## YOUR ASSIGNMENT
Lines with the word "still" are the answer; copy each of them from the data below.

## Stored dataset items

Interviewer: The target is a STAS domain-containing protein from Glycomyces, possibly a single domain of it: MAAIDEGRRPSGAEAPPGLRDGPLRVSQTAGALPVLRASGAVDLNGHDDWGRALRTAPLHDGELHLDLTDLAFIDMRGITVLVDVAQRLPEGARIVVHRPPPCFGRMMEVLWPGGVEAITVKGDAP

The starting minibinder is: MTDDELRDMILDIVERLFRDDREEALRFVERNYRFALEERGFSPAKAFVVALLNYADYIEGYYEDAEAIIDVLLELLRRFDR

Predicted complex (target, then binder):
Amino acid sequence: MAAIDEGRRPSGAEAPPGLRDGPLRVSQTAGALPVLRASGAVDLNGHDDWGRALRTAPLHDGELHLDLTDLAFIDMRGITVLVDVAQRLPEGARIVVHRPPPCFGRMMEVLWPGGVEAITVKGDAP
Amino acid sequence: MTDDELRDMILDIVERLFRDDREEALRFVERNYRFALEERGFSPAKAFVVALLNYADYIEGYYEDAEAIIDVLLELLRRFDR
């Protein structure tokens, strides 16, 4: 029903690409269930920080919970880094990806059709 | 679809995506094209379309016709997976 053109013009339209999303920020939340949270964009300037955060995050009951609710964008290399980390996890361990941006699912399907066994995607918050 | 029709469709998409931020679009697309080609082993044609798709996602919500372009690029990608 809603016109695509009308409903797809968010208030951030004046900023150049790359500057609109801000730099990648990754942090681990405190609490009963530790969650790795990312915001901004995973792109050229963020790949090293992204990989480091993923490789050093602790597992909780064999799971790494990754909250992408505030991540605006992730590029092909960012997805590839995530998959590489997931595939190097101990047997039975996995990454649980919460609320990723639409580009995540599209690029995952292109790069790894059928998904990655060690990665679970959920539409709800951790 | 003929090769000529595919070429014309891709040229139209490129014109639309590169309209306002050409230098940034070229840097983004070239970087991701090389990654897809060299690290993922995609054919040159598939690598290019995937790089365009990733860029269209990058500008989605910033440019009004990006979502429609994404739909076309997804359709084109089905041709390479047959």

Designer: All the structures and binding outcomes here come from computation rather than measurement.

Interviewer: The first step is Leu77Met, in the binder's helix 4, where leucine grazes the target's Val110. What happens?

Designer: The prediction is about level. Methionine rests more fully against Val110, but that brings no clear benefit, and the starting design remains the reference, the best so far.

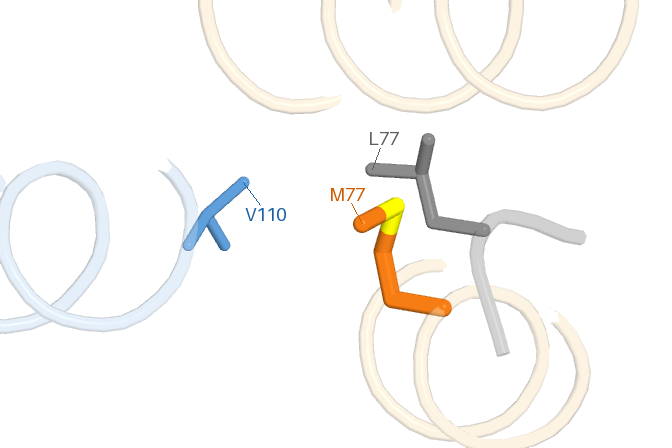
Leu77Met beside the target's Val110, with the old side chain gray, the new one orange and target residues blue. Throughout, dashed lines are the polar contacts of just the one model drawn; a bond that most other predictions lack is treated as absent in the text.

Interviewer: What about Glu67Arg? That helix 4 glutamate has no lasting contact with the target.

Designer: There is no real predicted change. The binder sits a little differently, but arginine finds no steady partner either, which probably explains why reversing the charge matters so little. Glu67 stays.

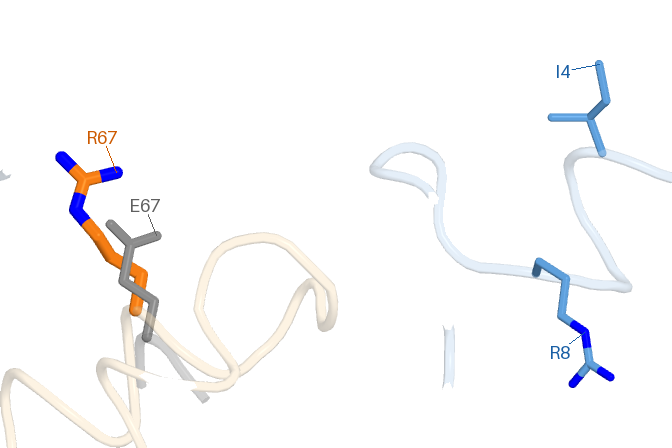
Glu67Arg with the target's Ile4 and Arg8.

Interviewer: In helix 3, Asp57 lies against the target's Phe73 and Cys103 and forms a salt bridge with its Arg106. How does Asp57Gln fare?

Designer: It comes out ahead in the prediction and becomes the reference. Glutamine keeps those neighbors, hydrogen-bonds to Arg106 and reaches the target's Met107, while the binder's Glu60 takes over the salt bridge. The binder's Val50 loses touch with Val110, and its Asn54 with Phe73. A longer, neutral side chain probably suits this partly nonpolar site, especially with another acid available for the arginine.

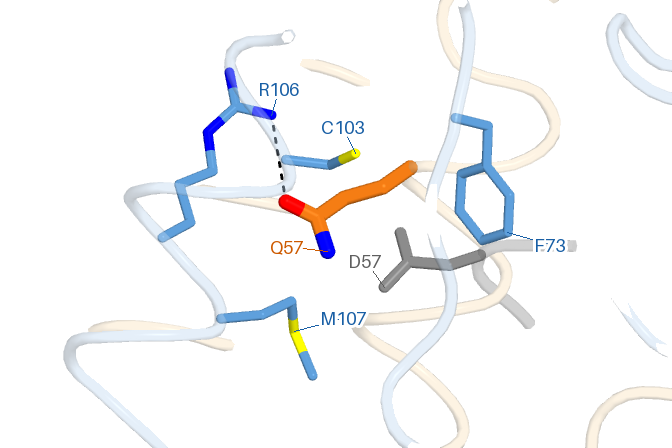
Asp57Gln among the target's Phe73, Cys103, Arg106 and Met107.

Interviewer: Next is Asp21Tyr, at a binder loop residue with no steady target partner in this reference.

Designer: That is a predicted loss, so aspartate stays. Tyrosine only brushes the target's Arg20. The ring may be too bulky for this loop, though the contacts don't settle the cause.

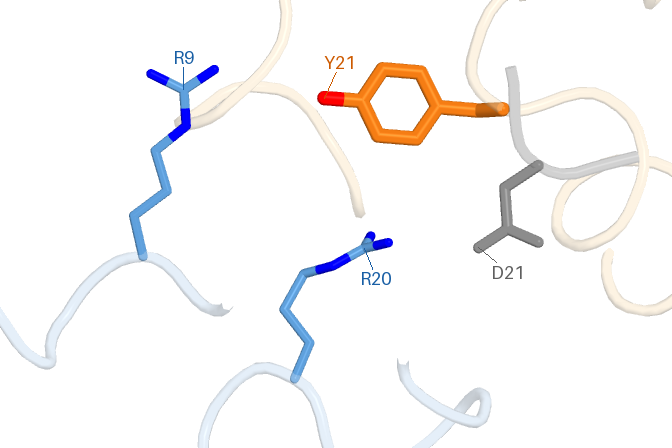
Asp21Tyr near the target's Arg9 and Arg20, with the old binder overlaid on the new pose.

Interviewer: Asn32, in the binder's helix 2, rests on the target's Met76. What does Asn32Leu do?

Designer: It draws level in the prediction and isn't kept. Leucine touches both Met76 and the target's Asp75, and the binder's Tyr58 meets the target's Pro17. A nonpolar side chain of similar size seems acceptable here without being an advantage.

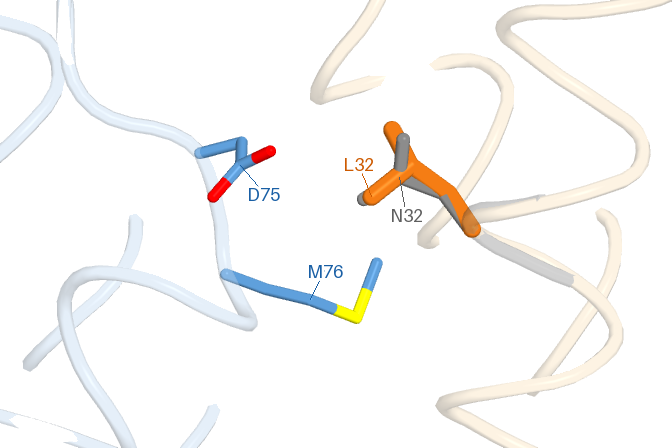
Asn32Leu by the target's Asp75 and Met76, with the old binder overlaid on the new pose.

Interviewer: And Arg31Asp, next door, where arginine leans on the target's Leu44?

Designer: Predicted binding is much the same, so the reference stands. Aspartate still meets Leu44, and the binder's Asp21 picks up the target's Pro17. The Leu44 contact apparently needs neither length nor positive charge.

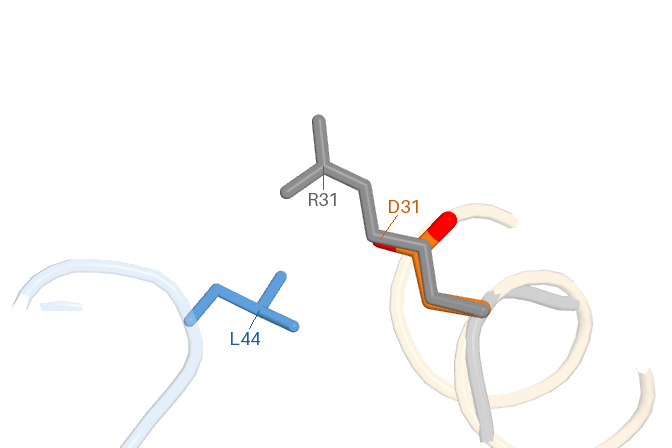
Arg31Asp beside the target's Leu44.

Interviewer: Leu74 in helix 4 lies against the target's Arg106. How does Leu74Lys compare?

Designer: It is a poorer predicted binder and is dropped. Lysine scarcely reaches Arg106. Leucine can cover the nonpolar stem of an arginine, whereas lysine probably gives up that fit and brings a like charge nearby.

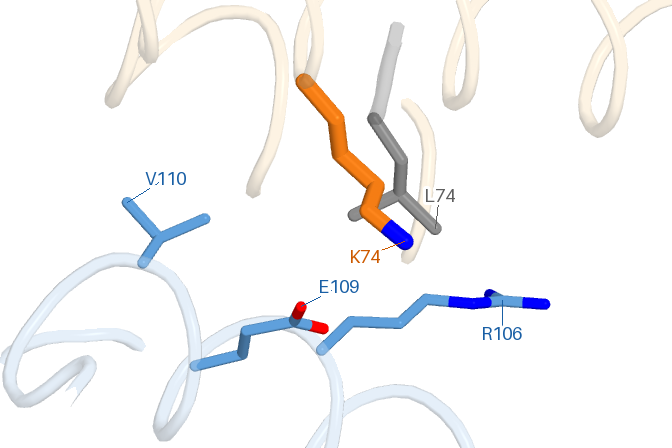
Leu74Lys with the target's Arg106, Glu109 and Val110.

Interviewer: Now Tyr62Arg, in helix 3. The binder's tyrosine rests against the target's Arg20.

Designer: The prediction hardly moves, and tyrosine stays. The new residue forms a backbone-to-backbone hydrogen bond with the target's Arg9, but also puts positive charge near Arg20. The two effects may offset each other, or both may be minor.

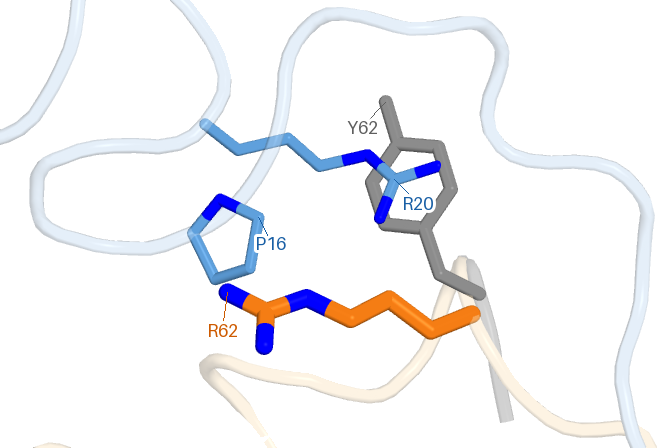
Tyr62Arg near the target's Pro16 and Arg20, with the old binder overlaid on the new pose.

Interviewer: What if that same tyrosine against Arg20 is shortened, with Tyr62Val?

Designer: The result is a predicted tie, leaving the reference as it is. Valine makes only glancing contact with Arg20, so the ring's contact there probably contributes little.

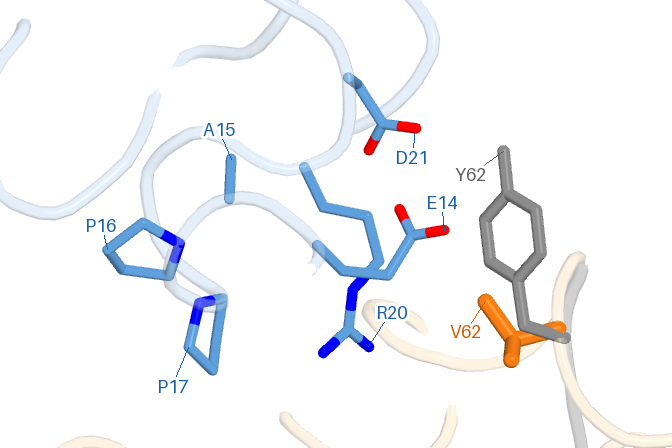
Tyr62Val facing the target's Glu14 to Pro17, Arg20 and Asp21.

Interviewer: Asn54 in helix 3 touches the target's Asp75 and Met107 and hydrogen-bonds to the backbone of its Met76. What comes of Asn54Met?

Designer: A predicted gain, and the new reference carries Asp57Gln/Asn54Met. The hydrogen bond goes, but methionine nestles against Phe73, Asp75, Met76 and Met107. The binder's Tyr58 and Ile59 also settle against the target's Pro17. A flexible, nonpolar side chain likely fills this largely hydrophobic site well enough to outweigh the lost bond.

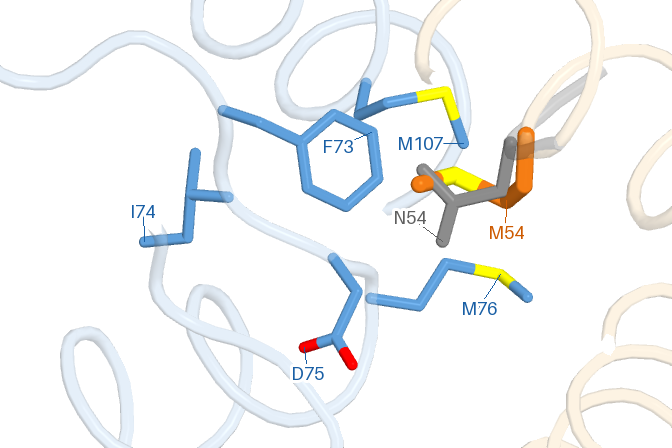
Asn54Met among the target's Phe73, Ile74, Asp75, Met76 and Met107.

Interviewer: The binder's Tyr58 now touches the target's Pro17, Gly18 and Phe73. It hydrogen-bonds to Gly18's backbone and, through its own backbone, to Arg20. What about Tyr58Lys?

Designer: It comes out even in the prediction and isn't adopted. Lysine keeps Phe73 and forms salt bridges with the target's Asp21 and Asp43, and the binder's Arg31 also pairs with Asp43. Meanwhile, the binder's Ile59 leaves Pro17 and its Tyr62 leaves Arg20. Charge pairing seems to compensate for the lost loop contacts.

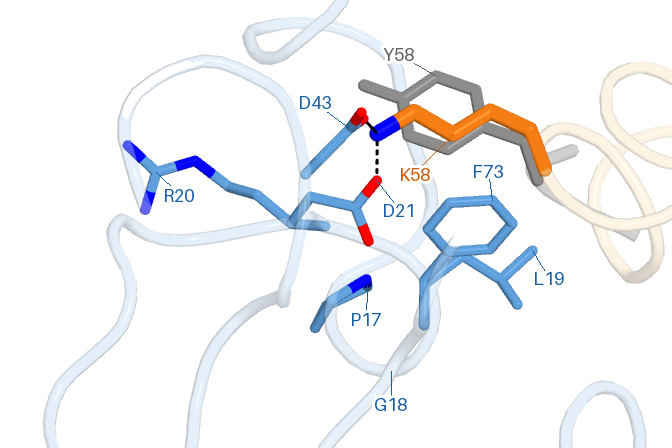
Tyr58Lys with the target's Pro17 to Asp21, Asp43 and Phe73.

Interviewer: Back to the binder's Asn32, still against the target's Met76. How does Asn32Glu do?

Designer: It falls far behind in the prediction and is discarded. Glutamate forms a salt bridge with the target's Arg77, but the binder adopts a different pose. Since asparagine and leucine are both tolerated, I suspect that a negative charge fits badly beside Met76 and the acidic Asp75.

## SOLUTION FOR THIS PROBLEM
Designer: Predicted binding is much the same, so the reference stands. Aspartate still meets Leu44, and the binder's Asp21 picks up the target's Pro17. The Leu44 contact apparently needs neither length nor positive charge.
Interviewer: Back to the binder's Asn32, still against the target's Met76. How does Asn32Glu do?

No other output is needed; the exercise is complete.